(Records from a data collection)
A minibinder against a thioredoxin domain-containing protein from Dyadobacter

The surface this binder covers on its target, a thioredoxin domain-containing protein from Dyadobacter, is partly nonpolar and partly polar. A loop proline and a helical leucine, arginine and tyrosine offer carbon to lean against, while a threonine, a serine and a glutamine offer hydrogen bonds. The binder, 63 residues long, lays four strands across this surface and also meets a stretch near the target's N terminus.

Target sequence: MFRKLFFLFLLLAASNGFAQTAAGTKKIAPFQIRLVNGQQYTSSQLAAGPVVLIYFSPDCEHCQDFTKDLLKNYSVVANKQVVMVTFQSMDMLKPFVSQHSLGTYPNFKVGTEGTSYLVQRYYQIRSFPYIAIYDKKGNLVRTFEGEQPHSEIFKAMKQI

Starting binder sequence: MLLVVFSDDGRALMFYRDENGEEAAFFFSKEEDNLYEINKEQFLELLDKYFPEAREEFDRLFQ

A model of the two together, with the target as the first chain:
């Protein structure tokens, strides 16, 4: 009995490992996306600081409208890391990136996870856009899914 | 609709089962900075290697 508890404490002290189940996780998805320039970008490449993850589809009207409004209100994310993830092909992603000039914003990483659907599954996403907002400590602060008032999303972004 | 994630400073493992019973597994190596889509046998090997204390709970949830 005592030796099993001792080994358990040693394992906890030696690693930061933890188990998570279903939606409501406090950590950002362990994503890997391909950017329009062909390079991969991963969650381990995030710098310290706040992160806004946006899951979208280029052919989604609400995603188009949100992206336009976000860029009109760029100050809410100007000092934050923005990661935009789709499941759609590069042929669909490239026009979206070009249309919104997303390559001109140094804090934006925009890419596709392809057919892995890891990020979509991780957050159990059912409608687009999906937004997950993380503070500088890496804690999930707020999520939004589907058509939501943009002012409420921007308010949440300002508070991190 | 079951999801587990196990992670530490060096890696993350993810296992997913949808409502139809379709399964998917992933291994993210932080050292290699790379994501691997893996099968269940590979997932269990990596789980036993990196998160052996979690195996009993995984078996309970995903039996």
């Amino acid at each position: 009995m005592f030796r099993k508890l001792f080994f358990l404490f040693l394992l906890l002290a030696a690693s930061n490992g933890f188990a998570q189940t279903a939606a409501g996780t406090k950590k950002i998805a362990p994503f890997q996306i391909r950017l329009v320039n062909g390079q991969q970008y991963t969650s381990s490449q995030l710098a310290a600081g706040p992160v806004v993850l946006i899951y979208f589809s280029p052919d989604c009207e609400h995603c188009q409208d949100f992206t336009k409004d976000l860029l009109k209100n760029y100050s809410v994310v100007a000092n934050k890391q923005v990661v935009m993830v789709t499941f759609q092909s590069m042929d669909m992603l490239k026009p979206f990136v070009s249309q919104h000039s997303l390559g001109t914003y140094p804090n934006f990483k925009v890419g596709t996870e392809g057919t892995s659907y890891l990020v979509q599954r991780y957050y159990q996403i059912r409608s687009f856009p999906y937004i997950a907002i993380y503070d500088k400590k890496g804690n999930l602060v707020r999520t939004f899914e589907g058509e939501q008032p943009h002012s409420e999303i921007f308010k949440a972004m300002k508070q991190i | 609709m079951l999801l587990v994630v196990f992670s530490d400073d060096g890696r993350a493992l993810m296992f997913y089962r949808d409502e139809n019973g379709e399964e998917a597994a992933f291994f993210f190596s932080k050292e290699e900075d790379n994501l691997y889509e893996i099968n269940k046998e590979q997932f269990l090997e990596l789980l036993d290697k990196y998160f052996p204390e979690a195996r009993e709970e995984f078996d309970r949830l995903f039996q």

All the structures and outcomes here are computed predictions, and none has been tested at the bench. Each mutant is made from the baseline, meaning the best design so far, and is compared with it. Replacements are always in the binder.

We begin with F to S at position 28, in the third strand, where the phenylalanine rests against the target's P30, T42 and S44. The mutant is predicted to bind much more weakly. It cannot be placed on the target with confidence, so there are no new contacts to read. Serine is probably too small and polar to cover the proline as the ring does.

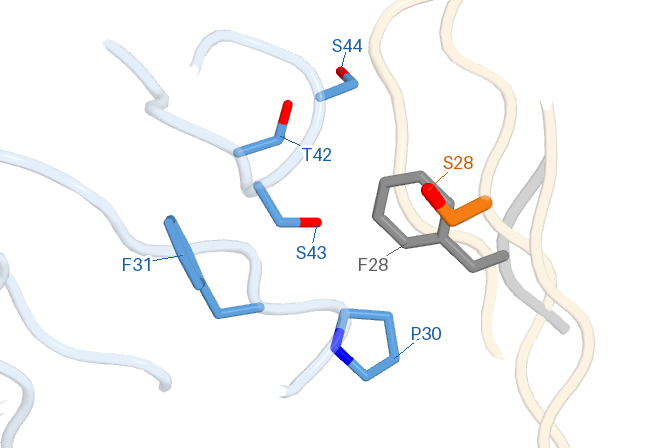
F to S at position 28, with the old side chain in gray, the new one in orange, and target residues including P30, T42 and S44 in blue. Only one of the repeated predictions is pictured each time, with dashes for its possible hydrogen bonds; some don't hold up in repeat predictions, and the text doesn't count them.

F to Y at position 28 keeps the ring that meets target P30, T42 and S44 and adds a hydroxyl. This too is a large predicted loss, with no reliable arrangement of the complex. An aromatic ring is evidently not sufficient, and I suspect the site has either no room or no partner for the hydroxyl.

Exercise instructions
Please show each line in the records above that contains "domain".

Your solution
A minibinder against a thioredoxin domain-containing protein from Dyadobacter
The surface this binder covers on its target, a thioredoxin domain-containing protein from Dyadobacter, is partly nonpolar and partly polar. A loop proline and a helical leucine, arginine and tyrosine offer carbon to lean against, while a threonine, a serine and a glutamine offer hydrogen bonds. The binder, 63 residues long, lays four strands across this surface and also meets a stretch near the target's N terminus.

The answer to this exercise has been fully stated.